View from Research Desk on January 02, 2009

Trade deficit for Nov 08 at $10bn, up 33% YoY but sequentially showing improvement

For the month of Nov 08 the trade deficit stood at $10bn as compared to $7.5bn in the same period a year ago. Though this is 33% higher YOY but if we compare it over the last 4 months we would see that in Aug 08 trade deficit was at around $12bn, in Sept 08 we clocked around $10.8bn while in Oct it was at $10.4bn. Thus, clearly showing a marked improvement. The main reason for this is fall in Crude prices thereby reducing Oil import bill. Assuming that oil companies normally keep an inventory of 1-1.5 months & crude prices have fallen further in the last few months, the trade deficit is likely to reduce further in remaining months of current fiscal. Though the exports are likely to remain under stress, the improving trade balance figure will improve domestic liquidity & ease pressure on Rupee.

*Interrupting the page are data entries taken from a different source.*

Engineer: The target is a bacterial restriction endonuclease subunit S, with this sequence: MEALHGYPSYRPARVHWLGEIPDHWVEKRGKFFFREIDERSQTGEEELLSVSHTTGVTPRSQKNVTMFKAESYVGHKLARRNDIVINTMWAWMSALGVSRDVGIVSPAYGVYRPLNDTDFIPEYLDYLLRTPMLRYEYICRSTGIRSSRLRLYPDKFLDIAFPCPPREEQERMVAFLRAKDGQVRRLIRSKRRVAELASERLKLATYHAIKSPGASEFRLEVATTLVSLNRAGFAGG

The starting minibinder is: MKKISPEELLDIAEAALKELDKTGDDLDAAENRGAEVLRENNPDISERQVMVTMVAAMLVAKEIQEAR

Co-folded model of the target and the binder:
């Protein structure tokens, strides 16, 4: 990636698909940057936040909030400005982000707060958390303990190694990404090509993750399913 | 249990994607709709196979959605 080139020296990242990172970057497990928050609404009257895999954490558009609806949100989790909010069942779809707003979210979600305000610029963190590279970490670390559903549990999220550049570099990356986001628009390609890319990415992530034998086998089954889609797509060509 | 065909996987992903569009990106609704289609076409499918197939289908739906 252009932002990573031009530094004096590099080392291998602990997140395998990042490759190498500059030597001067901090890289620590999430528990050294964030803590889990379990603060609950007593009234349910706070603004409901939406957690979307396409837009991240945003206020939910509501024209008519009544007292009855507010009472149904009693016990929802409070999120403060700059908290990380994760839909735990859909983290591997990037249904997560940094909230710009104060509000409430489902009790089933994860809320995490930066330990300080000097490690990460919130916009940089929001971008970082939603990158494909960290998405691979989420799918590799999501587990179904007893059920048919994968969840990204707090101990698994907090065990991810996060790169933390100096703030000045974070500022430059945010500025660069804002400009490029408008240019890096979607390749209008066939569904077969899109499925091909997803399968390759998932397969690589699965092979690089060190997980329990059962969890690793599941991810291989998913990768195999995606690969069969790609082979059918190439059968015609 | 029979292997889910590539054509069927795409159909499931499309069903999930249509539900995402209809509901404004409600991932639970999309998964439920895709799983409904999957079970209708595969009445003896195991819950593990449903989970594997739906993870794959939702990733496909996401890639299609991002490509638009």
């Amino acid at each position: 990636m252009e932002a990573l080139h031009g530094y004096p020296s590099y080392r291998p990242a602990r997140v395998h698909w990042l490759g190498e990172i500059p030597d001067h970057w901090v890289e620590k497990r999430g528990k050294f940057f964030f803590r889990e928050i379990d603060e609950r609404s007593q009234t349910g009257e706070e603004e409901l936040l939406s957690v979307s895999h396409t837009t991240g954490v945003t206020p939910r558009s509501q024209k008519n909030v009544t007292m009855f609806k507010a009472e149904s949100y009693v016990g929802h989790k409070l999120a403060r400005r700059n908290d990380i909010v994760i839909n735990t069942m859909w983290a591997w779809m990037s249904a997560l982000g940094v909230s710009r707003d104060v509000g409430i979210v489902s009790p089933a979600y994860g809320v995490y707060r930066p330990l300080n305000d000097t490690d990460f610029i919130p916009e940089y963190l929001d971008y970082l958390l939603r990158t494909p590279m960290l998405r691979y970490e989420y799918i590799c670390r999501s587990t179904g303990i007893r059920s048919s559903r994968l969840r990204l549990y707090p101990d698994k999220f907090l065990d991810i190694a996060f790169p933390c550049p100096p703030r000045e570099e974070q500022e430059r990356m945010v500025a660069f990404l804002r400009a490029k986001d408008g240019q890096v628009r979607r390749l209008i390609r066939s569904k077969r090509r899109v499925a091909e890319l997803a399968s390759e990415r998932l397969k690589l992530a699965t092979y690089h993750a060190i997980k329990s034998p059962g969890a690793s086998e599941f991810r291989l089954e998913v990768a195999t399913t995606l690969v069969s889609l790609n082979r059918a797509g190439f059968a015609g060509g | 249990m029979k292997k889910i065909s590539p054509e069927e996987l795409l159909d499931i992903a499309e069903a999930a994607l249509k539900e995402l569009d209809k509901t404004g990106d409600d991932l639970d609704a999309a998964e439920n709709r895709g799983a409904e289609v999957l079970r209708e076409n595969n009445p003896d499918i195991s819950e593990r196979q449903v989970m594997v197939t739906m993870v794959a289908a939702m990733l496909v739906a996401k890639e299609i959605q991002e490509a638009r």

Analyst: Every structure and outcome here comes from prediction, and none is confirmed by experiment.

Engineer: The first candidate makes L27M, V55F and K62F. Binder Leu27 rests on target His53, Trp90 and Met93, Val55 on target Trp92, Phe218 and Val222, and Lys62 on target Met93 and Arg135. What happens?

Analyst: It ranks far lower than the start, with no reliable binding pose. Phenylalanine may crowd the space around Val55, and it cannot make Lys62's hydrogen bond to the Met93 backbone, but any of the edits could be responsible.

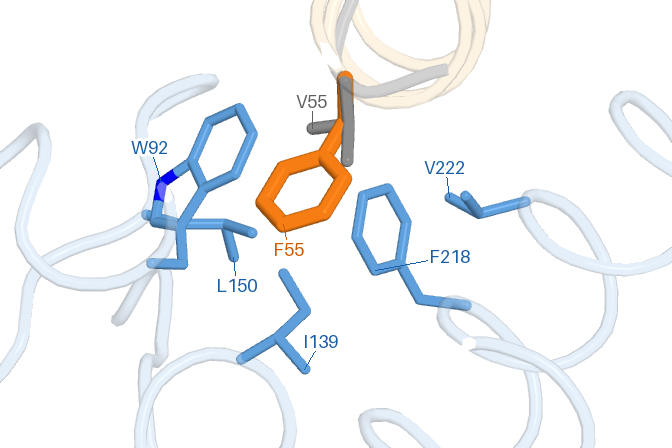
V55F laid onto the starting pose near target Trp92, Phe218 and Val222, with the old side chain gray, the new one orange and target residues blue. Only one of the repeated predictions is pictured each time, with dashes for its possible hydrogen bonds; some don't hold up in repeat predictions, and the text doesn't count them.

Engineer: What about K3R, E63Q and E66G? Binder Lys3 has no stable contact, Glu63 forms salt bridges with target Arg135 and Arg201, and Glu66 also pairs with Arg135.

Exports for Nov 08 were down by 9.9% YOY

Though consecutively for the second month in a row India witnessed exports falling due to global economic slowdown. However the positive to draw from yesterday's nos is that the pace of decline has reduced remarkably. In Oct 08 our exports fell by 12-1%., thus showing some pick up in export activity.

 

 

Theme to consider for short term

 

Buyback of FCCBs by corporates

 

In the recent past many corporates have announced intentions to buyback there outstanding FCCBs after the easing of norms by RBI. This action is imperative because the current stock price of most of these companies is far less than their conversion price. In such a situation the corporate who have issued these FCCBs have two options i.e. either they reset the price for the conversion or repay the original purchaser of these FCCBs. Since the CMP of shares very low, reset of price would mean a huge dilution of equity thereby impacting EPS of the company, the second option on is better. But for repayment company needs money with it to repay the lenders. Therefore we understand those companies who have strong business models & corresponding good balance sheet can opt for buying back FCCBs. Some of the companies have already announced their plans like RCOM, ICCI & JP Assoc. Our analysis shows that some more can announce the same in days to come. We would like to consider buying stocks like Jubilant, Everest Kanto, Bharat Forge, Aurobindo Pharma & Hotel Leela based on this theme. All these companies have good businesses & have cash or the capability to arrange cash for the buyback.

 

Global cues:

 

Most of the mkts across the globe (except Hong Kong, South Korea & Singapore) are closed due to New Year. SGX is trading at around 3050 level covering the yesterday's movement in our mkts. Others are trading higher by 2 odd percent.

 

Our Take:  Most of the global mkts are closed so no major global cues to follow. Yesterday we saw strong moves but they were on very low volumes. We would watch out for clues only after Monday when all the world mkts will be working as well as all the international participants will be active. For today we would expect range bound movement with positive bias.